# Exercise objective
For the entries below, print exactly the lines between the line holding "Client: An arginine" and the line holding "Consultant: That arginine", inclusive, and nothing else.

(Beginning of Task material)

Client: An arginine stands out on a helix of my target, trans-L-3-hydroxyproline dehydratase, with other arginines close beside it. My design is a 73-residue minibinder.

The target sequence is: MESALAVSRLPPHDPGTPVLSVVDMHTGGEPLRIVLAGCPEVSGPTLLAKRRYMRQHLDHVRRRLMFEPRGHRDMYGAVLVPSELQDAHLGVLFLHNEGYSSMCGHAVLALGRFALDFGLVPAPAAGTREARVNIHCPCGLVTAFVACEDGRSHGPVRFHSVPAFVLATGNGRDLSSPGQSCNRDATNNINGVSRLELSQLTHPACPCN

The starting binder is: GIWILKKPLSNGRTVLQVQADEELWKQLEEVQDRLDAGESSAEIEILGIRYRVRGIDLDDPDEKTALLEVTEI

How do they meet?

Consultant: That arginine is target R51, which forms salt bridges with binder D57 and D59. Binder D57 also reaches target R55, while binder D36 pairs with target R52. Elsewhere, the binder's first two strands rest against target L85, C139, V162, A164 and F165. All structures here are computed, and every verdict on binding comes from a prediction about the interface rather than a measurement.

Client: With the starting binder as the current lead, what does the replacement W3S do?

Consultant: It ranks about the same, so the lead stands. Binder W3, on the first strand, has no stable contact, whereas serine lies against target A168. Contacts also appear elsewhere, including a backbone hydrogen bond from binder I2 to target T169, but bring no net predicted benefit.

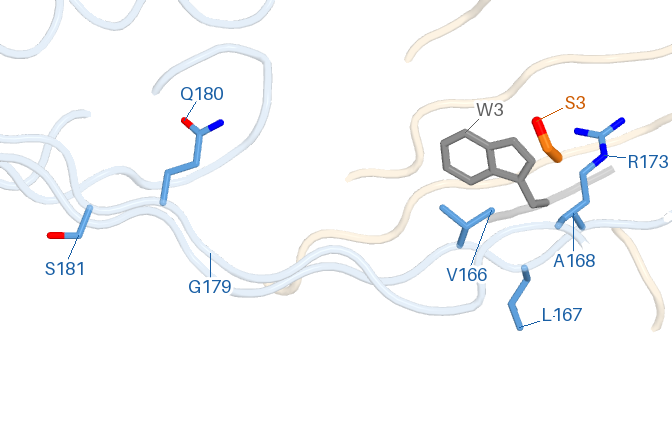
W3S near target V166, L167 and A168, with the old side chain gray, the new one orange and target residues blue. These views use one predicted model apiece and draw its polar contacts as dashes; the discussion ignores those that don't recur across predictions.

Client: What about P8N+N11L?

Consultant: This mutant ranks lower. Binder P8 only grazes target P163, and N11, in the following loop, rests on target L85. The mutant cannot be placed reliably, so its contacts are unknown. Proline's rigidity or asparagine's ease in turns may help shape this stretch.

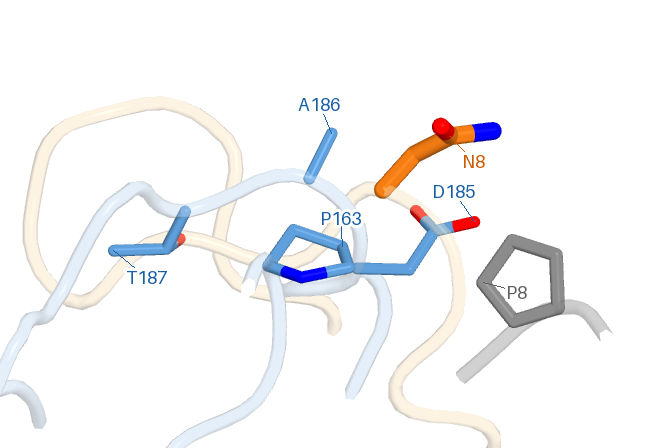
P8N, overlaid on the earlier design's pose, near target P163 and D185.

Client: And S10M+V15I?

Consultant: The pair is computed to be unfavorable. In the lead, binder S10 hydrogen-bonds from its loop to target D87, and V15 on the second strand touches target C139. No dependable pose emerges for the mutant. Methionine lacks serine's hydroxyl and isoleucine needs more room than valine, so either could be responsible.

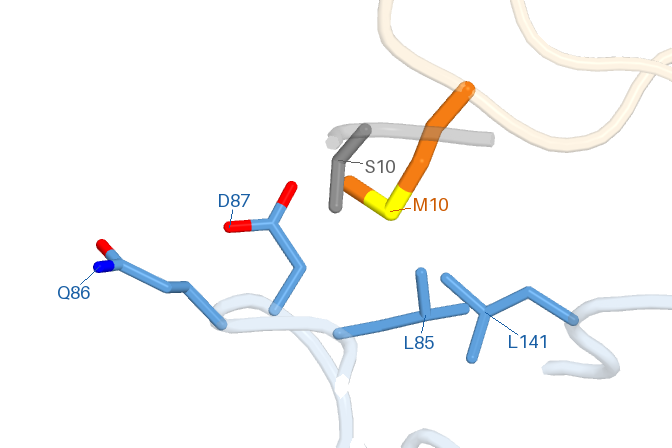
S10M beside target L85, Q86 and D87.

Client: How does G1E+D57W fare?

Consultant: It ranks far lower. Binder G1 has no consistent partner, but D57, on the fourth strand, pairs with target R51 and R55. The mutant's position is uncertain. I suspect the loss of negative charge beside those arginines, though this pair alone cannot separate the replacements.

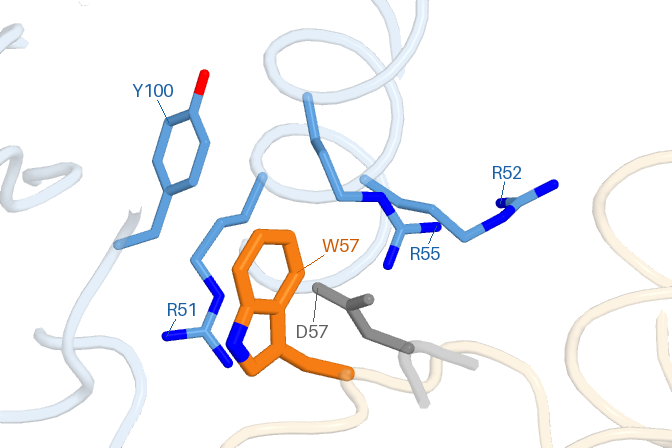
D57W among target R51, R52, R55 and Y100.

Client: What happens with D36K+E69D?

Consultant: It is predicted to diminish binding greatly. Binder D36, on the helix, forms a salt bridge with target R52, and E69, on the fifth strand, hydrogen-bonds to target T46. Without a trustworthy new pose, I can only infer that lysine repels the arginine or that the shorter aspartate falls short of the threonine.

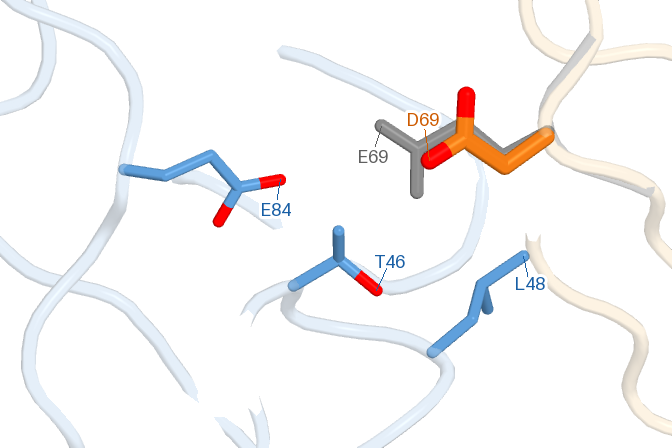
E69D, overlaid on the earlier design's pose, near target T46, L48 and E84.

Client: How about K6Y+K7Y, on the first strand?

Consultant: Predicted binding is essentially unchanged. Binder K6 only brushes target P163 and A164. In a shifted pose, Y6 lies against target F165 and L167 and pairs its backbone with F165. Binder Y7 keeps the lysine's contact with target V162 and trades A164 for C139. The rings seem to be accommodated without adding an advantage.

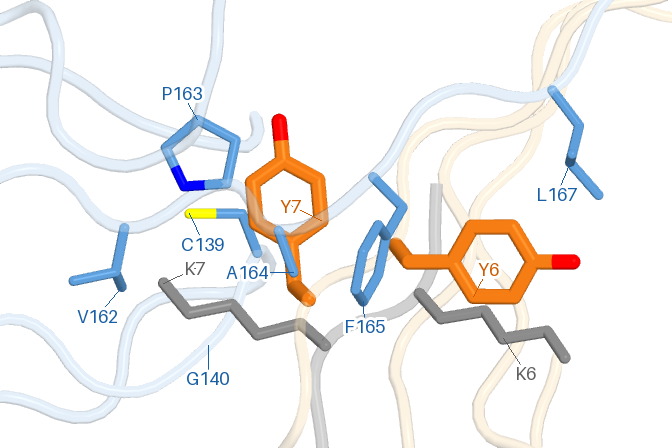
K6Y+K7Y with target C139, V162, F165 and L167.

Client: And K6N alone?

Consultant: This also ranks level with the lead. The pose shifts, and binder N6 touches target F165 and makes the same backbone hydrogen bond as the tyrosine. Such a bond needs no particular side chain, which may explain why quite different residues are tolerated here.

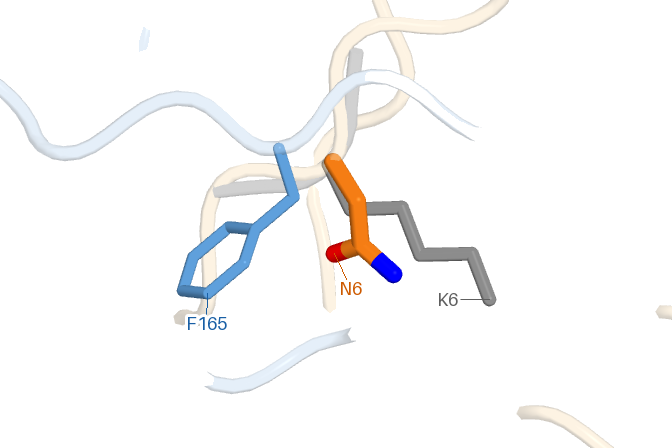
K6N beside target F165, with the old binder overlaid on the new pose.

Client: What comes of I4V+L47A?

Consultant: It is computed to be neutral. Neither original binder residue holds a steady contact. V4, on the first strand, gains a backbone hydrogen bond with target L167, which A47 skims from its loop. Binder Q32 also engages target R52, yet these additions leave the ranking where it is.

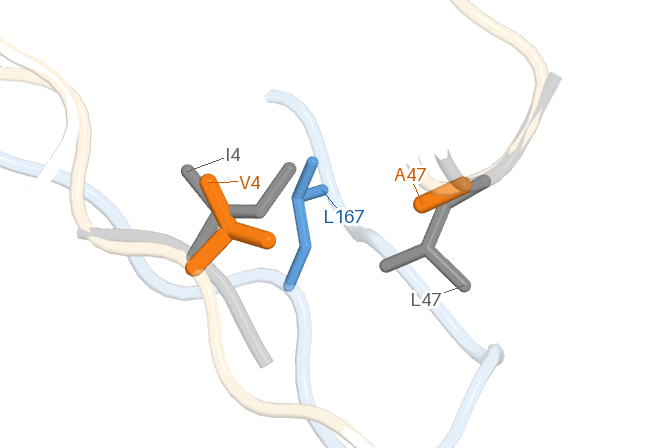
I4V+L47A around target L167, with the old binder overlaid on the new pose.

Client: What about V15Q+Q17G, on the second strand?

(End of Task material)
(Beginning of Task material)

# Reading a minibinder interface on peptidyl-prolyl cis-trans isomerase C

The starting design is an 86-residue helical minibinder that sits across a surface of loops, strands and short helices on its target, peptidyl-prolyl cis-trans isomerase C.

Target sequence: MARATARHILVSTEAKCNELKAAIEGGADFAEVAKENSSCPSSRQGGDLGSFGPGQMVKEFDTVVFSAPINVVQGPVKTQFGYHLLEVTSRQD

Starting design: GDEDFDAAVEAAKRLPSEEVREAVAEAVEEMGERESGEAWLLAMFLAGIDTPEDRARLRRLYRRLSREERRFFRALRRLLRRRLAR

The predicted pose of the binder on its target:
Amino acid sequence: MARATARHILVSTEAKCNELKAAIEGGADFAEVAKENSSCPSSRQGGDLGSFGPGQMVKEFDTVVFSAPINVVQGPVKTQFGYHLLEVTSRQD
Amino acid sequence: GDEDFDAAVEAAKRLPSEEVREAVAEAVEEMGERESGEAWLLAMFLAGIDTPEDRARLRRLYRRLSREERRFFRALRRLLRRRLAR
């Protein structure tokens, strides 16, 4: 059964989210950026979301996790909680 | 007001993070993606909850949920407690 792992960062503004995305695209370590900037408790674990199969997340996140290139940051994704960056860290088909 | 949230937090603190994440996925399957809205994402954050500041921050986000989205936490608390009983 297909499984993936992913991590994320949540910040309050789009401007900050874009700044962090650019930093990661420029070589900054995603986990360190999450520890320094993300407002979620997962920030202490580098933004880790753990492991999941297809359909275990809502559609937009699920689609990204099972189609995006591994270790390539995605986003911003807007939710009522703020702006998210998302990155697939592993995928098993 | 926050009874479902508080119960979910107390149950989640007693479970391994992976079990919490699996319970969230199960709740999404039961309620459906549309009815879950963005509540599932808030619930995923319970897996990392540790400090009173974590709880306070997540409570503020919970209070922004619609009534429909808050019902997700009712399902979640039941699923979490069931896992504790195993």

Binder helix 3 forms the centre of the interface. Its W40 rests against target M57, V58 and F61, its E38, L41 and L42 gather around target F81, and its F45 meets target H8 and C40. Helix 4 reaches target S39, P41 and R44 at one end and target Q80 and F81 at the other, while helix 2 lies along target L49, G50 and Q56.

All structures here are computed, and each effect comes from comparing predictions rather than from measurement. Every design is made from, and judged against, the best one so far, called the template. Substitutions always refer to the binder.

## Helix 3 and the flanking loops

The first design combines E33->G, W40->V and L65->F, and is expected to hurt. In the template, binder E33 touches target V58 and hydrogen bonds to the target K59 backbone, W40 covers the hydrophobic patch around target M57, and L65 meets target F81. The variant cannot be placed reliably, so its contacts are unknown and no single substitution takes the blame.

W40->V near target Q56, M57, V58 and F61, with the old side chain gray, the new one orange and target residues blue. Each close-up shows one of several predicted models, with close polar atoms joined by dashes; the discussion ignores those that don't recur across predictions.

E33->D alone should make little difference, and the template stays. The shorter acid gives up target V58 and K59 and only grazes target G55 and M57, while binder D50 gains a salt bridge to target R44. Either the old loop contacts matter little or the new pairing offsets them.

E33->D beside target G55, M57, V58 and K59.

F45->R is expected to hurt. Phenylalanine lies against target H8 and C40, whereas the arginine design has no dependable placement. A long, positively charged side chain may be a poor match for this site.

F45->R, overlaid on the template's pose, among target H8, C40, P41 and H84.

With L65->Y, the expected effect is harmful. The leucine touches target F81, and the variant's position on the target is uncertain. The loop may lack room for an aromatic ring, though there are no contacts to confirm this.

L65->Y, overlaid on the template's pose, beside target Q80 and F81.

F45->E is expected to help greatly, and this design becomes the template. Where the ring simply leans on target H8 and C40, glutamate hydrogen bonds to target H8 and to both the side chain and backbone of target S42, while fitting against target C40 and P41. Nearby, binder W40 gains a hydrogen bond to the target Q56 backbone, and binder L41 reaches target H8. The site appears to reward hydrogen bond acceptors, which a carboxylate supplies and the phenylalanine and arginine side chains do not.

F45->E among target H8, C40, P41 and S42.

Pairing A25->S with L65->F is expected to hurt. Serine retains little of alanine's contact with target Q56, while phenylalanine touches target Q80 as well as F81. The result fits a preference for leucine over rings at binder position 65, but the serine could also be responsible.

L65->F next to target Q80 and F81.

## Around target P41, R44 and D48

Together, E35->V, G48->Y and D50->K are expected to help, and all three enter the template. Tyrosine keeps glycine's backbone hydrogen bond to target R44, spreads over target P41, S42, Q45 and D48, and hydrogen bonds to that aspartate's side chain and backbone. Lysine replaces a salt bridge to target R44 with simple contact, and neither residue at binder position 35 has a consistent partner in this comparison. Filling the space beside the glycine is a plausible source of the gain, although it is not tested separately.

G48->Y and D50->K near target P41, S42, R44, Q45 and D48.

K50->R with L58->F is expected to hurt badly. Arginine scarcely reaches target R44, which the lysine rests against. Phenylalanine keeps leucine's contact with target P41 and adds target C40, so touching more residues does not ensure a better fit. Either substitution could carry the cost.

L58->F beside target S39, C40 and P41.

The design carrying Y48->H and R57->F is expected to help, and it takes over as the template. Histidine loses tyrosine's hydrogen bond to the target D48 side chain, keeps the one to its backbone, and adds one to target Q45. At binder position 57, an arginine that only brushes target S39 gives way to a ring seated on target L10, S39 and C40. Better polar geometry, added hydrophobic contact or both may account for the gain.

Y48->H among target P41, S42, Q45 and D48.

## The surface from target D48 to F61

(End of Task material)

# Exercise output
Client: An arginine stands out on a helix of my target, trans-L-3-hydroxyproline dehydratase, with other arginines close beside it. My design is a 73-residue minibinder.

The target sequence is: MESALAVSRLPPHDPGTPVLSVVDMHTGGEPLRIVLAGCPEVSGPTLLAKRRYMRQHLDHVRRRLMFEPRGHRDMYGAVLVPSELQDAHLGVLFLHNEGYSSMCGHAVLALGRFALDFGLVPAPAAGTREARVNIHCPCGLVTAFVACEDGRSHGPVRFHSVPAFVLATGNGRDLSSPGQSCNRDATNNINGVSRLELSQLTHPACPCN

The starting binder is: GIWILKKPLSNGRTVLQVQADEELWKQLEEVQDRLDAGESSAEIEILGIRYRVRGIDLDDPDEKTALLEVTEI

How do they meet?

Consultant: That arginine is target R51, which forms salt bridges with binder D57 and D59. Binder D57 also reaches target R55, while binder D36 pairs with target R52. Elsewhere, the binder's first two strands rest against target L85, C139, V162, A164 and F165. All structures here are computed, and every verdict on binding comes from a prediction about the interface rather than a measurement.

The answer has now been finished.